Your assignment:
Leaving out the pictures, reproduce each record exactly and in full.

Data to process:
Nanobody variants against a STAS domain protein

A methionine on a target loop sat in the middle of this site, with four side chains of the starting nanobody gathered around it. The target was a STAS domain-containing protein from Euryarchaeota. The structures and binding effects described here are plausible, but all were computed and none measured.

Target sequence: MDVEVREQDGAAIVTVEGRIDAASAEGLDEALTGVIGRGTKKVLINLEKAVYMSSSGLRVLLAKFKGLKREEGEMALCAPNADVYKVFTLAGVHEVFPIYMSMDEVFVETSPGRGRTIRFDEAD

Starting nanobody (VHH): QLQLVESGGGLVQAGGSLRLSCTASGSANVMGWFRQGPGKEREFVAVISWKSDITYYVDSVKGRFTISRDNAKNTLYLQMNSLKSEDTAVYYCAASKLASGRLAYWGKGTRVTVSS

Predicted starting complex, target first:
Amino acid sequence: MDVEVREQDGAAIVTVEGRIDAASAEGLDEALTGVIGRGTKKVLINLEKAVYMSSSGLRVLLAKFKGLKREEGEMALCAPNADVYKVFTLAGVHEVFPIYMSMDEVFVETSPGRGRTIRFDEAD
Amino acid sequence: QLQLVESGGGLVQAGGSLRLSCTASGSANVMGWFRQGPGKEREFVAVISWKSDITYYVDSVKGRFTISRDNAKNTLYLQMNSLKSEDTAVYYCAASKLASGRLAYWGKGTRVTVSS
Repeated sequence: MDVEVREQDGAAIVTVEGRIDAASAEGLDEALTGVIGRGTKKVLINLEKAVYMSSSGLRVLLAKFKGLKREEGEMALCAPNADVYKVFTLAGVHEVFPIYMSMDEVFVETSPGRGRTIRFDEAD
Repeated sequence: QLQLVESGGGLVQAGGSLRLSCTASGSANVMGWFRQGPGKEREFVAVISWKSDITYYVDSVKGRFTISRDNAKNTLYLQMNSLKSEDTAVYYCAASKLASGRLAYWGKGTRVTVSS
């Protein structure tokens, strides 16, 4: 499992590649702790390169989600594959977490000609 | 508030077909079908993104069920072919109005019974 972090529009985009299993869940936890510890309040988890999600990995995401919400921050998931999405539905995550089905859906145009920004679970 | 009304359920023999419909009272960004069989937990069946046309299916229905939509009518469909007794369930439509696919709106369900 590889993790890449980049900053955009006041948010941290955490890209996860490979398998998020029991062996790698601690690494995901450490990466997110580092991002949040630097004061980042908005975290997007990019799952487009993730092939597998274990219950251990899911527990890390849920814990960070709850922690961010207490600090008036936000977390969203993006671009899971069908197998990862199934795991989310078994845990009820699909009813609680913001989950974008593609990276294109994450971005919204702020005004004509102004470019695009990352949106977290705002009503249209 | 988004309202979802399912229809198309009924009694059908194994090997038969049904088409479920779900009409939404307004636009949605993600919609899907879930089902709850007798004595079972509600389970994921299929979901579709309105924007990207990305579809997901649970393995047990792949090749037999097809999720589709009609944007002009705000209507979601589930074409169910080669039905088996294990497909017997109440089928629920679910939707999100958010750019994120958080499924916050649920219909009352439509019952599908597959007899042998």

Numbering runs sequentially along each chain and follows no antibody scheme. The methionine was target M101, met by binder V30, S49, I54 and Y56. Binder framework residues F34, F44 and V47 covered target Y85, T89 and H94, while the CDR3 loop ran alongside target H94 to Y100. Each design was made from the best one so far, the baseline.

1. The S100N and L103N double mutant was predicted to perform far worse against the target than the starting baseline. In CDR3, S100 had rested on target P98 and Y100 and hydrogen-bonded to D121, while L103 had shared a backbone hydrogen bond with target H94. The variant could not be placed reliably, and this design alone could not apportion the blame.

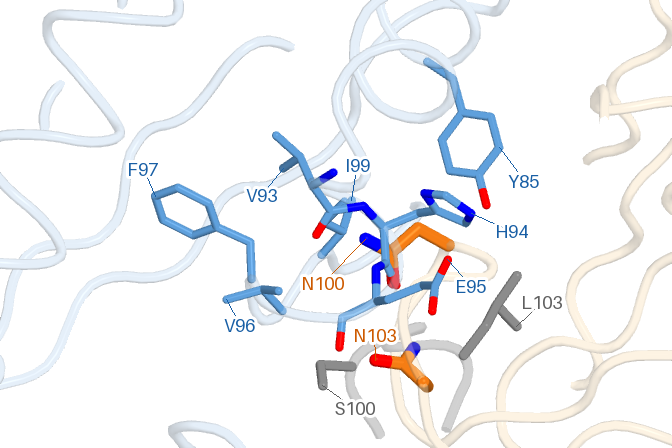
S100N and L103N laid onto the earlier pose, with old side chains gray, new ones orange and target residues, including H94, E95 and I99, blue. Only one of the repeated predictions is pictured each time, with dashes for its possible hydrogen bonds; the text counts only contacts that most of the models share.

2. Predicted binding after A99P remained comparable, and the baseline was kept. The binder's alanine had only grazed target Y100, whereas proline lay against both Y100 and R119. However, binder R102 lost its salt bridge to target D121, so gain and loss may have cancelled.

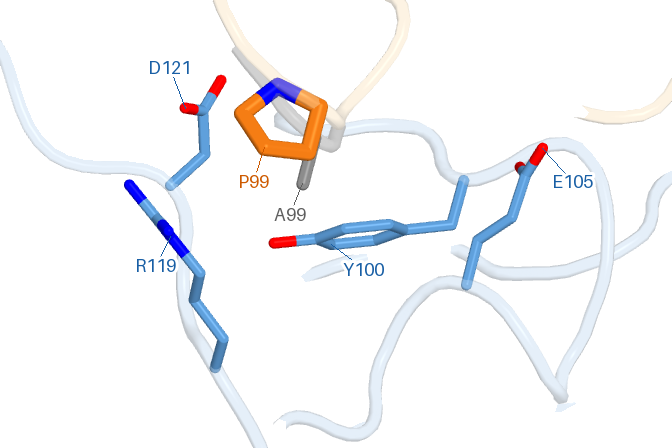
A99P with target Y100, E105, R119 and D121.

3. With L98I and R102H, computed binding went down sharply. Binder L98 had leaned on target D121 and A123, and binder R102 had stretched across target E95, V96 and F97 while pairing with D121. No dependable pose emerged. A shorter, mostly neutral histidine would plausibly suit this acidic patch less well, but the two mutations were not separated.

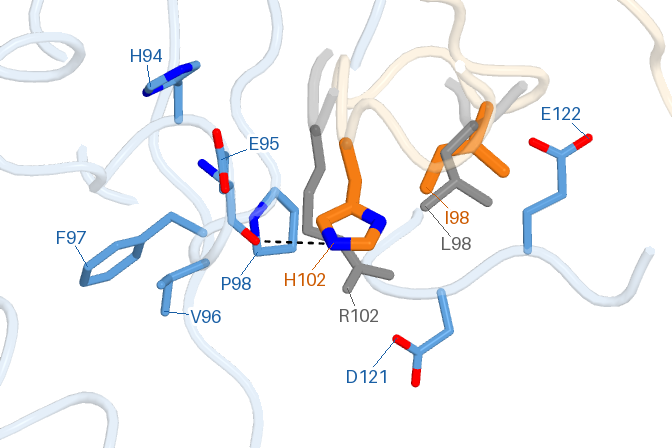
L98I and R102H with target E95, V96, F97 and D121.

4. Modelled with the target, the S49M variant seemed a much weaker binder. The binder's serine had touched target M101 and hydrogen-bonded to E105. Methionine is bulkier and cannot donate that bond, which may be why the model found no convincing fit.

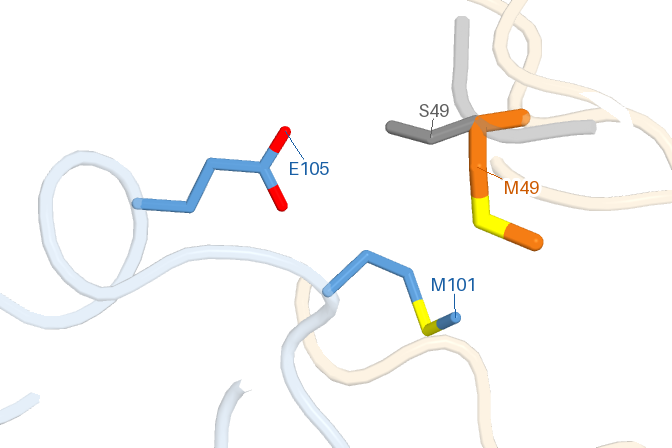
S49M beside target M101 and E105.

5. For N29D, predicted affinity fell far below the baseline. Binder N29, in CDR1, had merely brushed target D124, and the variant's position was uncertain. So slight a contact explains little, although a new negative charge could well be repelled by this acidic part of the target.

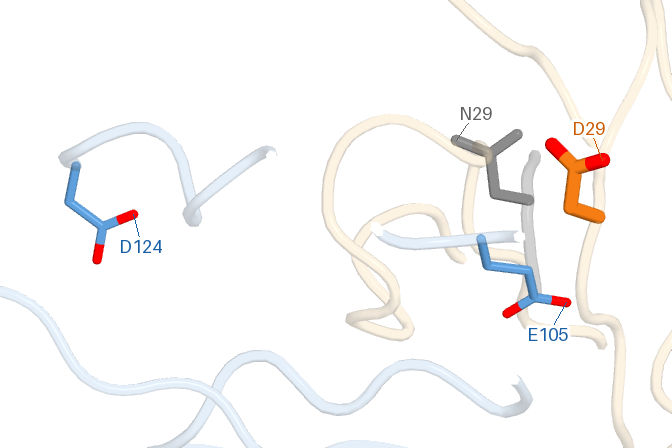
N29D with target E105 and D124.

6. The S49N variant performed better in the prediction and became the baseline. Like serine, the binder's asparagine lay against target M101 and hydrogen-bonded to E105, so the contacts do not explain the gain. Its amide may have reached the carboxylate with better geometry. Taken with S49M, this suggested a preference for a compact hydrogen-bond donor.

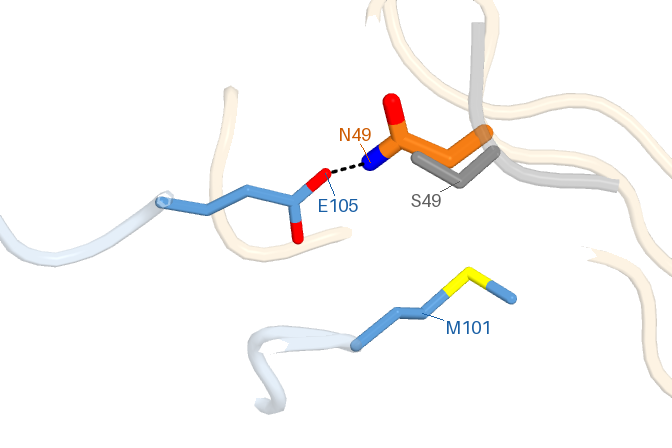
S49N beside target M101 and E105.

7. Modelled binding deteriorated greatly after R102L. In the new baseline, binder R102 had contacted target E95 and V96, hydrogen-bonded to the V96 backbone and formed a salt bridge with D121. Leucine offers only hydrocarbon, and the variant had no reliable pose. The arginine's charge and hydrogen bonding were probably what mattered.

Exercise answer:
Nanobody variants against a STAS domain protein

A methionine on a target loop sat in the middle of this site, with four side chains of the starting nanobody gathered around it. The target was a STAS domain-containing protein from Euryarchaeota. The structures and binding effects described here are plausible, but all were computed and none measured.

Target sequence: MDVEVREQDGAAIVTVEGRIDAASAEGLDEALTGVIGRGTKKVLINLEKAVYMSSSGLRVLLAKFKGLKREEGEMALCAPNADVYKVFTLAGVHEVFPIYMSMDEVFVETSPGRGRTIRFDEAD

Starting nanobody (VHH): QLQLVESGGGLVQAGGSLRLSCTASGSANVMGWFRQGPGKEREFVAVISWKSDITYYVDSVKGRFTISRDNAKNTLYLQMNSLKSEDTAVYYCAASKLASGRLAYWGKGTRVTVSS

Predicted starting complex, target first:
Amino acid sequence: MDVEVREQDGAAIVTVEGRIDAASAEGLDEALTGVIGRGTKKVLINLEKAVYMSSSGLRVLLAKFKGLKREEGEMALCAPNADVYKVFTLAGVHEVFPIYMSMDEVFVETSPGRGRTIRFDEAD
Amino acid sequence: QLQLVESGGGLVQAGGSLRLSCTASGSANVMGWFRQGPGKEREFVAVISWKSDITYYVDSVKGRFTISRDNAKNTLYLQMNSLKSEDTAVYYCAASKLASGRLAYWGKGTRVTVSS
Repeated sequence: MDVEVREQDGAAIVTVEGRIDAASAEGLDEALTGVIGRGTKKVLINLEKAVYMSSSGLRVLLAKFKGLKREEGEMALCAPNADVYKVFTLAGVHEVFPIYMSMDEVFVETSPGRGRTIRFDEAD
Repeated sequence: QLQLVESGGGLVQAGGSLRLSCTASGSANVMGWFRQGPGKEREFVAVISWKSDITYYVDSVKGRFTISRDNAKNTLYLQMNSLKSEDTAVYYCAASKLASGRLAYWGKGTRVTVSS
């Protein structure tokens, strides 16, 4: 499992590649702790390169989600594959977490000609 | 508030077909079908993104069920072919109005019974 972090529009985009299993869940936890510890309040988890999600990995995401919400921050998931999405539905995550089905859906145009920004679970 | 009304359920023999419909009272960004069989937990069946046309299916229905939509009518469909007794369930439509696919709106369900 590889993790890449980049900053955009006041948010941290955490890209996860490979398998998020029991062996790698601690690494995901450490990466997110580092991002949040630097004061980042908005975290997007990019799952487009993730092939597998274990219950251990899911527990890390849920814990960070709850922690961010207490600090008036936000977390969203993006671009899971069908197998990862199934795991989310078994845990009820699909009813609680913001989950974008593609990276294109994450971005919204702020005004004509102004470019695009990352949106977290705002009503249209 | 988004309202979802399912229809198309009924009694059908194994090997038969049904088409479920779900009409939404307004636009949605993600919609899907879930089902709850007798004595079972509600389970994921299929979901579709309105924007990207990305579809997901649970393995047990792949090749037999097809999720589709009609944007002009705000209507979601589930074409169910080669039905088996294990497909017997109440089928629920679910939707999100958010750019994120958080499924916050649920219909009352439509019952599908597959007899042998």

Numbering runs sequentially along each chain and follows no antibody scheme. The methionine was target M101, met by binder V30, S49, I54 and Y56. Binder framework residues F34, F44 and V47 covered target Y85, T89 and H94, while the CDR3 loop ran alongside target H94 to Y100. Each design was made from the best one so far, the baseline.

1. The S100N and L103N double mutant was predicted to perform far worse against the target than the starting baseline. In CDR3, S100 had rested on target P98 and Y100 and hydrogen-bonded to D121, while L103 had shared a backbone hydrogen bond with target H94. The variant could not be placed reliably, and this design alone could not apportion the blame.

S100N and L103N laid onto the earlier pose, with old side chains gray, new ones orange and target residues, including H94, E95 and I99, blue. Only one of the repeated predictions is pictured each time, with dashes for its possible hydrogen bonds; the text counts only contacts that most of the models share.

2. Predicted binding after A99P remained comparable, and the baseline was kept. The binder's alanine had only grazed target Y100, whereas proline lay against both Y100 and R119. However, binder R102 lost its salt bridge to target D121, so gain and loss may have cancelled.

A99P with target Y100, E105, R119 and D121.

3. With L98I and R102H, computed binding went down sharply. Binder L98 had leaned on target D121 and A123, and binder R102 had stretched across target E95, V96 and F97 while pairing with D121. No dependable pose emerged. A shorter, mostly neutral histidine would plausibly suit this acidic patch less well, but the two mutations were not separated.

L98I and R102H with target E95, V96, F97 and D121.

4. Modelled with the target, the S49M variant seemed a much weaker binder. The binder's serine had touched target M101 and hydrogen-bonded to E105. Methionine is bulkier and cannot donate that bond, which may be why the model found no convincing fit.

S49M beside target M101 and E105.

5. For N29D, predicted affinity fell far below the baseline. Binder N29, in CDR1, had merely brushed target D124, and the variant's position was uncertain. So slight a contact explains little, although a new negative charge could well be repelled by this acidic part of the target.

N29D with target E105 and D124.

6. The S49N variant performed better in the prediction and became the baseline. Like serine, the binder's asparagine lay against target M101 and hydrogen-bonded to E105, so the contacts do not explain the gain. Its amide may have reached the carboxylate with better geometry. Taken with S49M, this suggested a preference for a compact hydrogen-bond donor.

S49N beside target M101 and E105.

7. Modelled binding deteriorated greatly after R102L. In the new baseline, binder R102 had contacted target E95 and V96, hydrogen-bonded to the V96 backbone and formed a salt bridge with D121. Leucine offers only hydrocarbon, and the variant had no reliable pose. The arginine's charge and hydrogen bonding were probably what mattered.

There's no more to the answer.